The confirmation hearing will likely continue the week after Thanksgiving, and will also likely result in the confirmation of Shelton to fill a vacancy on the board.
So, why the filibuster? She has been called “radical,” “dangerous,” and “controversial” because she sees the Fed for what it is: a “rogue agency” (in her words) that is in charge of slowly devaluing the dollar under the guise of protecting its purchasing power.
In an interview at the Financial Times, she rhetorically asked, “How can a dozen … people meeting eight times a year, decide what the cost of capital [interest rates] should be, versus some kind of organically, market supply determined rate?”
The Fed is not omniscient. They don’t know what the right rate should be. How could anyone? If the success of capitalism depends on someone being smart enough to know what the rate should be on everything … we’re doomed. We might as well resurrect Gosplan [the committee that centrally planned the failed Soviet economy].
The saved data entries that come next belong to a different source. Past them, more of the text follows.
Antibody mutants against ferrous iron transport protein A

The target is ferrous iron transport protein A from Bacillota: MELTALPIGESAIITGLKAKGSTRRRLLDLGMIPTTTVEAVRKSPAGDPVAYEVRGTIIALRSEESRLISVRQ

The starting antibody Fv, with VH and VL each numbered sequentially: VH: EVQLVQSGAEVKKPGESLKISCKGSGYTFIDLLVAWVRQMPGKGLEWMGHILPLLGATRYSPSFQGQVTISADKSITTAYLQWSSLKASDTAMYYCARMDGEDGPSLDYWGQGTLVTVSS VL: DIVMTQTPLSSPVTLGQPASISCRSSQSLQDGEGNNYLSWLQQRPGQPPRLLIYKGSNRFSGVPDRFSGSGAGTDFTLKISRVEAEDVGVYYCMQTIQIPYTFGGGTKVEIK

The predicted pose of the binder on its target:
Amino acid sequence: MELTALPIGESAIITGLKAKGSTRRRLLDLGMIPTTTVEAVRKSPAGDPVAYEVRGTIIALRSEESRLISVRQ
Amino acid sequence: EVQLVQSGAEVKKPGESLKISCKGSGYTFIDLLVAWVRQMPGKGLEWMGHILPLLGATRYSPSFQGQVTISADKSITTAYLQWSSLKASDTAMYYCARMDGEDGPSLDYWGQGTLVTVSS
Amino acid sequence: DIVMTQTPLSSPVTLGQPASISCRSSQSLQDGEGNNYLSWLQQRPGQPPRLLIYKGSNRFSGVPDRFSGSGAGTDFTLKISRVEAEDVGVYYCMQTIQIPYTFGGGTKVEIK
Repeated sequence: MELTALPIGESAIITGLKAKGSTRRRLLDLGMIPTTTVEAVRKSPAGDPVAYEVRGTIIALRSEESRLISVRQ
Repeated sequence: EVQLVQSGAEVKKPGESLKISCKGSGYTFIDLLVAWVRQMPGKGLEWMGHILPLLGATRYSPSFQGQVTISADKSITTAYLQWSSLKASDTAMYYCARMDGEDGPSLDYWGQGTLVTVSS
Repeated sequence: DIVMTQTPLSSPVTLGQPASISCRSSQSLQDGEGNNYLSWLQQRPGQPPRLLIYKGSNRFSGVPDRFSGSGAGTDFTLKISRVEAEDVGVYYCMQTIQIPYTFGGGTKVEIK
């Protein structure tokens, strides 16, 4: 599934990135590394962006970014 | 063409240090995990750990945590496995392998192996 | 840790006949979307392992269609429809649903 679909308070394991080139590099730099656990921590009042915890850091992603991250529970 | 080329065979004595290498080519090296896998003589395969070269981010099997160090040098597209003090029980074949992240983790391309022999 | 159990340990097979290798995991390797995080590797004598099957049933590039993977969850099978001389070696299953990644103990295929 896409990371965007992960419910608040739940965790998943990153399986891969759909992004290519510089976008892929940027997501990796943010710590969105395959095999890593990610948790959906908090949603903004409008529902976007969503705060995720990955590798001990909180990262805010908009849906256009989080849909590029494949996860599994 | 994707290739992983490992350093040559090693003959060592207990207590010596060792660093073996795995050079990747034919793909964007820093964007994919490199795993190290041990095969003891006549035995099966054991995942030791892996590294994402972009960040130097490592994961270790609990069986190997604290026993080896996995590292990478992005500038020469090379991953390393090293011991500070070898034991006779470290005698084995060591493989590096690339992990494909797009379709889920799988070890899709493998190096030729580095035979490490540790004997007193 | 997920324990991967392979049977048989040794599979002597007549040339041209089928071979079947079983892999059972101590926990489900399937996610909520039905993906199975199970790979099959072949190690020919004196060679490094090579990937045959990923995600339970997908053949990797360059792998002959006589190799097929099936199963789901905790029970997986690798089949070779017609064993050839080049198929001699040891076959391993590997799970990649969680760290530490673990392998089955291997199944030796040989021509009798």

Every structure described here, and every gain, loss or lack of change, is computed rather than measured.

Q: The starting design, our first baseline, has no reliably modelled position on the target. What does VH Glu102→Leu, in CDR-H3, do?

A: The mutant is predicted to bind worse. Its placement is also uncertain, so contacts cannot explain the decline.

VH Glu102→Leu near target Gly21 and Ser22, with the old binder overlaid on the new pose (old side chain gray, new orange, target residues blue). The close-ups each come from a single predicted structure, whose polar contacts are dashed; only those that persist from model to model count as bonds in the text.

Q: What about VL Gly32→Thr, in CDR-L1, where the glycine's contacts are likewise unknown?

John Tamny, the political economy editor at Forbes and editor of RealClearMarkets.com, thinks it’s scandalous that her views are considered controversial. He explained:
In order for currencies to be broadly circulated they must be trusted [to keep their value]. That’s the case because no one exchanges money when they transact.… They exchange products for other products. Money is just an agreement about value that facilitates the transaction….
No sane person will hand over real goods and services for money that is exchanging for fewer and fewer goods and services [over time]….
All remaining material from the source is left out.